Under this technique a union representative on occasion may try to "organize" an employer before his workers are organized. If the employer is "sold" before his workers accept the same proposition, the resultant agreement may or may not meet the preferences of the employes concerned, therefore may violate the Wagner Act. Many a Federationist, raised in this concept of bargaining, resents any hint that it should be suspect.
A. F. of L. now proposes to insure its technique against interference by the present or any future U. S. Labor Board. Important among its ways of doing so:
> Freeze into the law mandatory recognition of "any existing craft" as a bargaining unit--whether it includes one man or 100 in a plant, whether or not a majority of the workers in the plant want craft unions. (NLRB now has discretion to determine which type of bargaining unit seems fairest, in practice has decided in favor of A. F. of L. a majority of disputes directly involving this question.

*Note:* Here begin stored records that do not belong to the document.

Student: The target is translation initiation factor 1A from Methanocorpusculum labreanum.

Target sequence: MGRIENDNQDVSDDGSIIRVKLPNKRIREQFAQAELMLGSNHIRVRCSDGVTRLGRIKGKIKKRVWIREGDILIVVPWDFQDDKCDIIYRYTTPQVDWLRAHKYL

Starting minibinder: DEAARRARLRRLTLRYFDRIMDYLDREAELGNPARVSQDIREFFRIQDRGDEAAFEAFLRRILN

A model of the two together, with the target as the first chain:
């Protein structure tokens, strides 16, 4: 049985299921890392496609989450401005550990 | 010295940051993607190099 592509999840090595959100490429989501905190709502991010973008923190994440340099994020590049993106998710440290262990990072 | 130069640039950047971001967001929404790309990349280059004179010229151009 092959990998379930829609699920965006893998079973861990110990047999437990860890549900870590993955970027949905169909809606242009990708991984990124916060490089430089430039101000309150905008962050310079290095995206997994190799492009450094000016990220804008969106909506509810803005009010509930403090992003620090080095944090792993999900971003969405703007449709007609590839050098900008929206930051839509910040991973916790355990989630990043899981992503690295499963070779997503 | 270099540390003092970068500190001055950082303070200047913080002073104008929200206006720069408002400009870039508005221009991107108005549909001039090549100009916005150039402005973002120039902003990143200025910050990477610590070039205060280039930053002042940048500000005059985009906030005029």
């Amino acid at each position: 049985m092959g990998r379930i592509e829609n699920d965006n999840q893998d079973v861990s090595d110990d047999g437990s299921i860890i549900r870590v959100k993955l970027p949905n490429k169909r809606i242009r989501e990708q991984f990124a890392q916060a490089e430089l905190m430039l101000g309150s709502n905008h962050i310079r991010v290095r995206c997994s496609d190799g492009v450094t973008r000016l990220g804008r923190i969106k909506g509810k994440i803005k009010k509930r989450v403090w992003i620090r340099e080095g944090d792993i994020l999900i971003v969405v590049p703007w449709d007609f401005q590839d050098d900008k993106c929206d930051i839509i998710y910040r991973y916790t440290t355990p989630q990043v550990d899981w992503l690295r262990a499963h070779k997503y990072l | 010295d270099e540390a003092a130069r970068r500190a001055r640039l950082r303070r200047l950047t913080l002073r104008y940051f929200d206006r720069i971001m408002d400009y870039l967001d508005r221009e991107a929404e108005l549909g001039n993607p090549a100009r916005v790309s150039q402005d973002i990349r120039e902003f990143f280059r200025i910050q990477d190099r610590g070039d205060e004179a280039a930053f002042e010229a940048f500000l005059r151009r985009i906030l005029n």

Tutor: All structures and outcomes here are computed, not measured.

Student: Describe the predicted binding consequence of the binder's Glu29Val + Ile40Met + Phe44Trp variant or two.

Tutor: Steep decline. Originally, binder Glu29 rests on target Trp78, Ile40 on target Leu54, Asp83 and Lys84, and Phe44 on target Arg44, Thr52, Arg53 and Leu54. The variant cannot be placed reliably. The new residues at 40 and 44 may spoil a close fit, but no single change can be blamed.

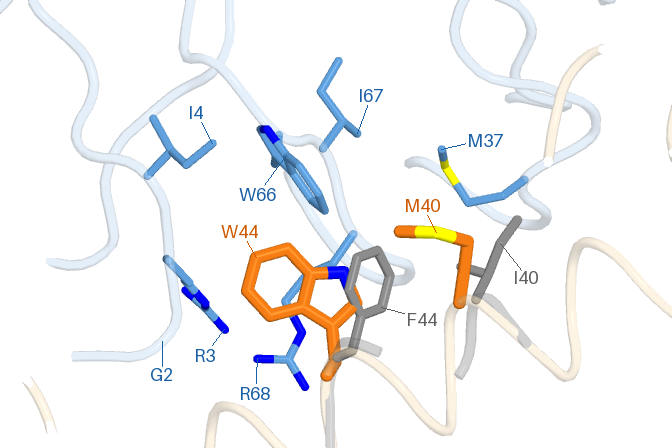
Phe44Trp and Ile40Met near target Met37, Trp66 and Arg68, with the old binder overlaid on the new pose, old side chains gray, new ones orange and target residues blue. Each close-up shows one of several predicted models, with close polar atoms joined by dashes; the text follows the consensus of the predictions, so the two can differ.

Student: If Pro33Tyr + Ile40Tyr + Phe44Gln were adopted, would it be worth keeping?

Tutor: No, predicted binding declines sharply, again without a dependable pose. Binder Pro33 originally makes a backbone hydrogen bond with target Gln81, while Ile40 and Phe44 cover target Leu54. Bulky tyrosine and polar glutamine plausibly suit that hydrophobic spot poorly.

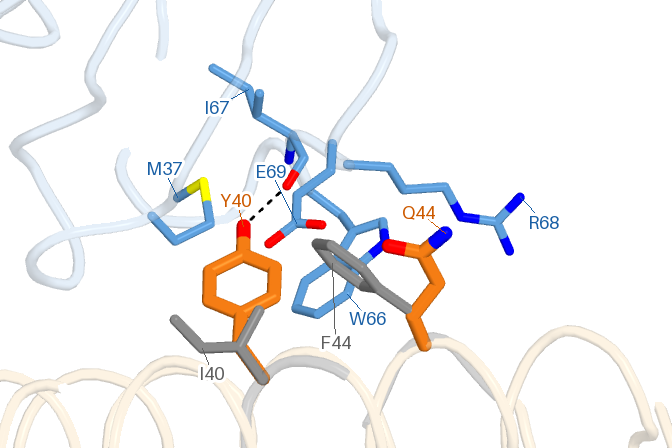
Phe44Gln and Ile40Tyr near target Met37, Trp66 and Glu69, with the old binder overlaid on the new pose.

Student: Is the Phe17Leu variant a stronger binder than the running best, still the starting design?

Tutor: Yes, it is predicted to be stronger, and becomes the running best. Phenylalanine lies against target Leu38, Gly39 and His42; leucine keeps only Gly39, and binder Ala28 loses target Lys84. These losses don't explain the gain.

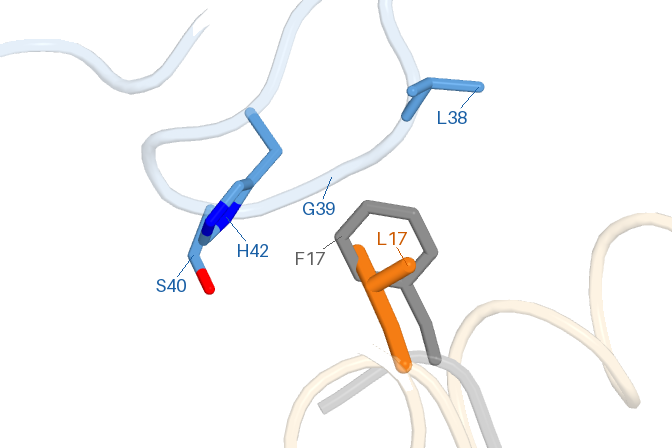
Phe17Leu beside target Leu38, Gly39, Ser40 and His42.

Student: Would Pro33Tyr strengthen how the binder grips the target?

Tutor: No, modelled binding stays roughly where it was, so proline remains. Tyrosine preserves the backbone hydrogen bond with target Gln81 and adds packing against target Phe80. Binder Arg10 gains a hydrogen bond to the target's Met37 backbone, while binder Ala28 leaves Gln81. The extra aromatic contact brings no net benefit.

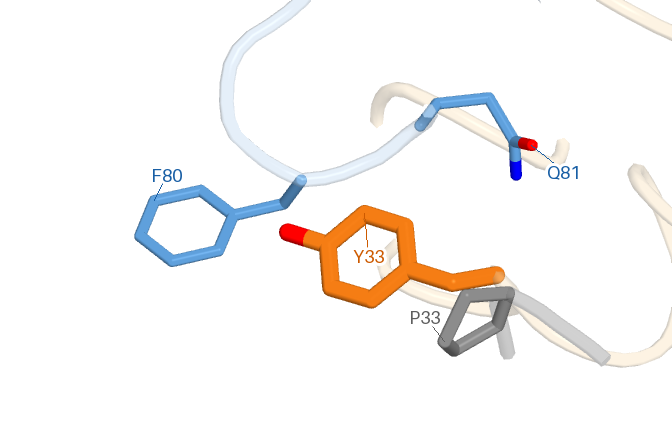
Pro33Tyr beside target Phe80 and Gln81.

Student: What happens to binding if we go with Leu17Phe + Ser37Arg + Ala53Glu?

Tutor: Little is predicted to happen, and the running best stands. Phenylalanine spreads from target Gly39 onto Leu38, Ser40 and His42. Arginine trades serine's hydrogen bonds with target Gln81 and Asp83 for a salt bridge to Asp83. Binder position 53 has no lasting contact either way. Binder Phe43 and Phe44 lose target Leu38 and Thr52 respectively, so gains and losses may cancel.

But precedents for deciding otherwise exist, hence bother A. F. of L.'s craft-conscious leadership.)
> In future permit NLRB to set aside agreements only if they: 1) are with an outright company union; 2) grant a closed shop to a union which does not exclusively represent the employes covered; 3) deny a union exclusive bargaining privileges.
> Forbid NLRB to order set aside an existing contract with one union in favor of another merely because the membership has shifted unions (as has sometimes happened to the Federation's distress).
> Modify the present absolute ban against an employer's expressing his preference for a particular union, allowing speech but not overt acts or threats.
> Empower U. S. Circuit Courts of Appeal to review NLRB's findings. (NLRB frankly doubts that many judges are competent to scent the innumerable subtleties of Labor warfare, is already worried because the U. S. Supreme Court has in effect given lower courts the power proposed by A. F. of L.)